■ What you will do ■
Everything below from the line with "Binder edits Q21S" through the line with "Q: Is the R31L" should be copied exactly, and nothing else; leave out the pictures.
/---
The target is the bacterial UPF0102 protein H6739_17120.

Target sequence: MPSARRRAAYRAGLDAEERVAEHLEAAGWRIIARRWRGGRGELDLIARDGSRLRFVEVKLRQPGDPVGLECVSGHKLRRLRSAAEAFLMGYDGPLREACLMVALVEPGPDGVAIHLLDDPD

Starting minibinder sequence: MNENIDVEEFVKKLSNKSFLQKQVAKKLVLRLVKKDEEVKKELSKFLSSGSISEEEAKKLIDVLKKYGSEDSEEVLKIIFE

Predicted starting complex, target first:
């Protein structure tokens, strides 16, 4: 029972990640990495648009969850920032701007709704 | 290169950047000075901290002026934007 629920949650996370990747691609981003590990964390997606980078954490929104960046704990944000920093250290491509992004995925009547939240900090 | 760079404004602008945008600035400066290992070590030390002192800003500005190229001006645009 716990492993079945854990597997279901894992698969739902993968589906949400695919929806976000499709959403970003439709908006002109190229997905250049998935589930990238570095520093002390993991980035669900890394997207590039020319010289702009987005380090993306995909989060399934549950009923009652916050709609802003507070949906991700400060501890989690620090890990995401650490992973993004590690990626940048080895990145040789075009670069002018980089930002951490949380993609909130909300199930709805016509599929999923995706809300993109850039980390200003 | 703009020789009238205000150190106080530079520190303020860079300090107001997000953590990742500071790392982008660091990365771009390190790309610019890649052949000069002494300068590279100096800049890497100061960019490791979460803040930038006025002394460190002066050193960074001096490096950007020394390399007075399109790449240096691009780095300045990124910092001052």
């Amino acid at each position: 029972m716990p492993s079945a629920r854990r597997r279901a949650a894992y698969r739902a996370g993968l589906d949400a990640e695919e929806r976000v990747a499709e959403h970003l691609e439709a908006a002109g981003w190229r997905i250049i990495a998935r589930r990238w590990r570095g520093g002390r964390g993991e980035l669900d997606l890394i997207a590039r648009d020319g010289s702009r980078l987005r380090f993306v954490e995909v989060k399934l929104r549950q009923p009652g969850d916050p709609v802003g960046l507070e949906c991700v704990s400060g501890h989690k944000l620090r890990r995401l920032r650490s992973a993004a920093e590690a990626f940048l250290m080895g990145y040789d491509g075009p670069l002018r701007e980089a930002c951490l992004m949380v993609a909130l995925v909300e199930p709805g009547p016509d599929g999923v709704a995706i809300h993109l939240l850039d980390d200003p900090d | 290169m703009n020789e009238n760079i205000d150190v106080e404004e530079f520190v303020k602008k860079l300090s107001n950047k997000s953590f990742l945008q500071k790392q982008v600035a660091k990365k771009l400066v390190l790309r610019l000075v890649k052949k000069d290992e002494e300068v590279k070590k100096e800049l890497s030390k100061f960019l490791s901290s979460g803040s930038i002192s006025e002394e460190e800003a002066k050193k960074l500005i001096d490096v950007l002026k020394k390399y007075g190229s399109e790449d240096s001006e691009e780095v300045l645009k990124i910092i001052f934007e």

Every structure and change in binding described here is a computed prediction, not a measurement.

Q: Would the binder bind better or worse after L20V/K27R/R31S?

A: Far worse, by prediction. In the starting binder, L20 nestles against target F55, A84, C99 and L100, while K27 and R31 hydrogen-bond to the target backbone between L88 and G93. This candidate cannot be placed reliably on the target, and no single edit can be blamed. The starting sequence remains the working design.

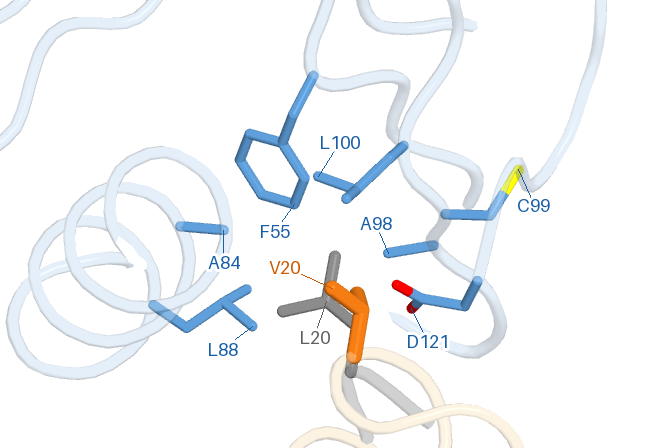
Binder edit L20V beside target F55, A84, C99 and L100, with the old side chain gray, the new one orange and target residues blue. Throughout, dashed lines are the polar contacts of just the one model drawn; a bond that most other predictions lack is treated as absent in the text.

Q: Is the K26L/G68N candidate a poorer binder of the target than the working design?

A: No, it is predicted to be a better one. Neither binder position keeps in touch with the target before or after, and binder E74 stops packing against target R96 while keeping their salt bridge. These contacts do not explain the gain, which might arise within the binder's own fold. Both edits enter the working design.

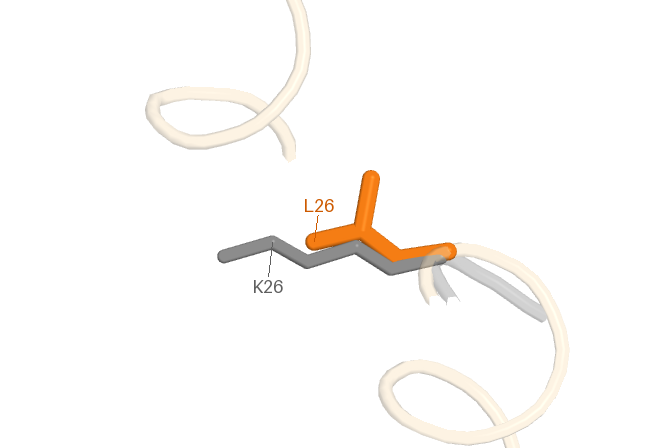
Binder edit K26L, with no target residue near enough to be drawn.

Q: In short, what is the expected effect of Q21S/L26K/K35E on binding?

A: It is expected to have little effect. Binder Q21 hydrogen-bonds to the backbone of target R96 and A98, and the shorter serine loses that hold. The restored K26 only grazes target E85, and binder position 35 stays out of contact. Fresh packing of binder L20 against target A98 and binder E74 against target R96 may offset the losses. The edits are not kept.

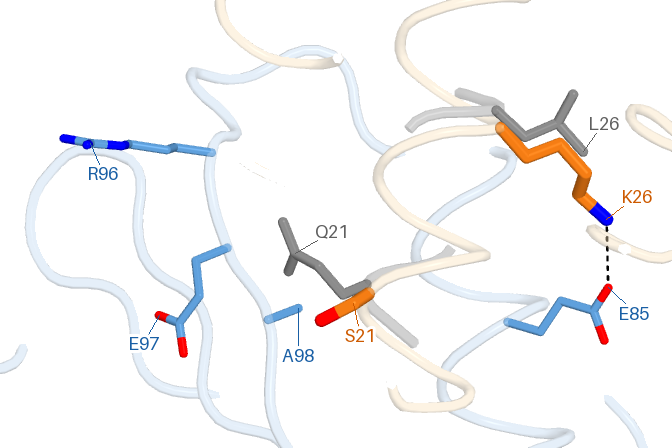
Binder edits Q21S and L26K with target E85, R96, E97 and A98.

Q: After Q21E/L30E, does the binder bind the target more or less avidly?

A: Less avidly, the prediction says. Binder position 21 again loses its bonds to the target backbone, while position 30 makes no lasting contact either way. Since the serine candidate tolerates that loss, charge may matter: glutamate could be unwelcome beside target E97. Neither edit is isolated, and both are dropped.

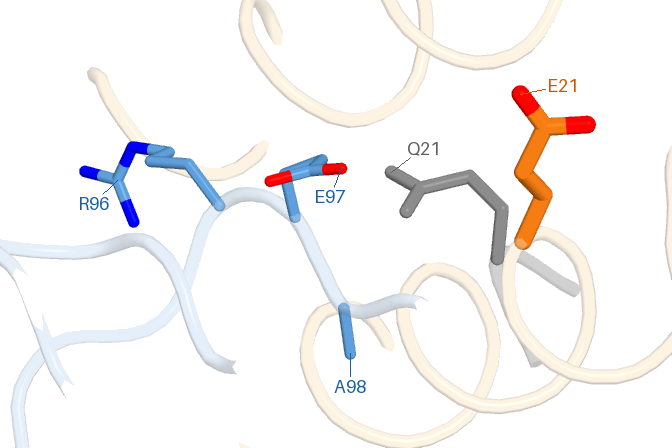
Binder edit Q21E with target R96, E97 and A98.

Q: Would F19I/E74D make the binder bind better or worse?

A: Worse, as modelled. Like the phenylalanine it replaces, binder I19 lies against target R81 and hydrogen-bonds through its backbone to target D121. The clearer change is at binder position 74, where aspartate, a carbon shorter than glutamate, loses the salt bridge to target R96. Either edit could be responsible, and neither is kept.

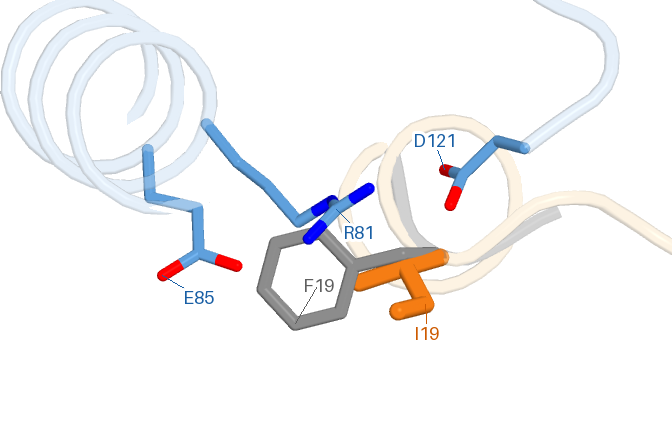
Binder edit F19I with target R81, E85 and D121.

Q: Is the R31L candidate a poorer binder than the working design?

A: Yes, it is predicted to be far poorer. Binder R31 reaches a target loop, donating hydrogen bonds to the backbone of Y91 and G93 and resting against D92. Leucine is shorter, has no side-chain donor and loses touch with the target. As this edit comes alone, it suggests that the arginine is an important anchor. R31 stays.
\---
■ Exercise answer ■
Binder edits Q21S and L26K with target E85, R96, E97 and A98.

Q: After Q21E/L30E, does the binder bind the target more or less avidly?

A: Less avidly, the prediction says. Binder position 21 again loses its bonds to the target backbone, while position 30 makes no lasting contact either way. Since the serine candidate tolerates that loss, charge may matter: glutamate could be unwelcome beside target E97. Neither edit is isolated, and both are dropped.

Binder edit Q21E with target R96, E97 and A98.

Q: Would F19I/E74D make the binder bind better or worse?

A: Worse, as modelled. Like the phenylalanine it replaces, binder I19 lies against target R81 and hydrogen-bonds through its backbone to target D121. The clearer change is at binder position 74, where aspartate, a carbon shorter than glutamate, loses the salt bridge to target R96. Either edit could be responsible, and neither is kept.

Binder edit F19I with target R81, E85 and D121.

Q: Is the R31L candidate a poorer binder than the working design?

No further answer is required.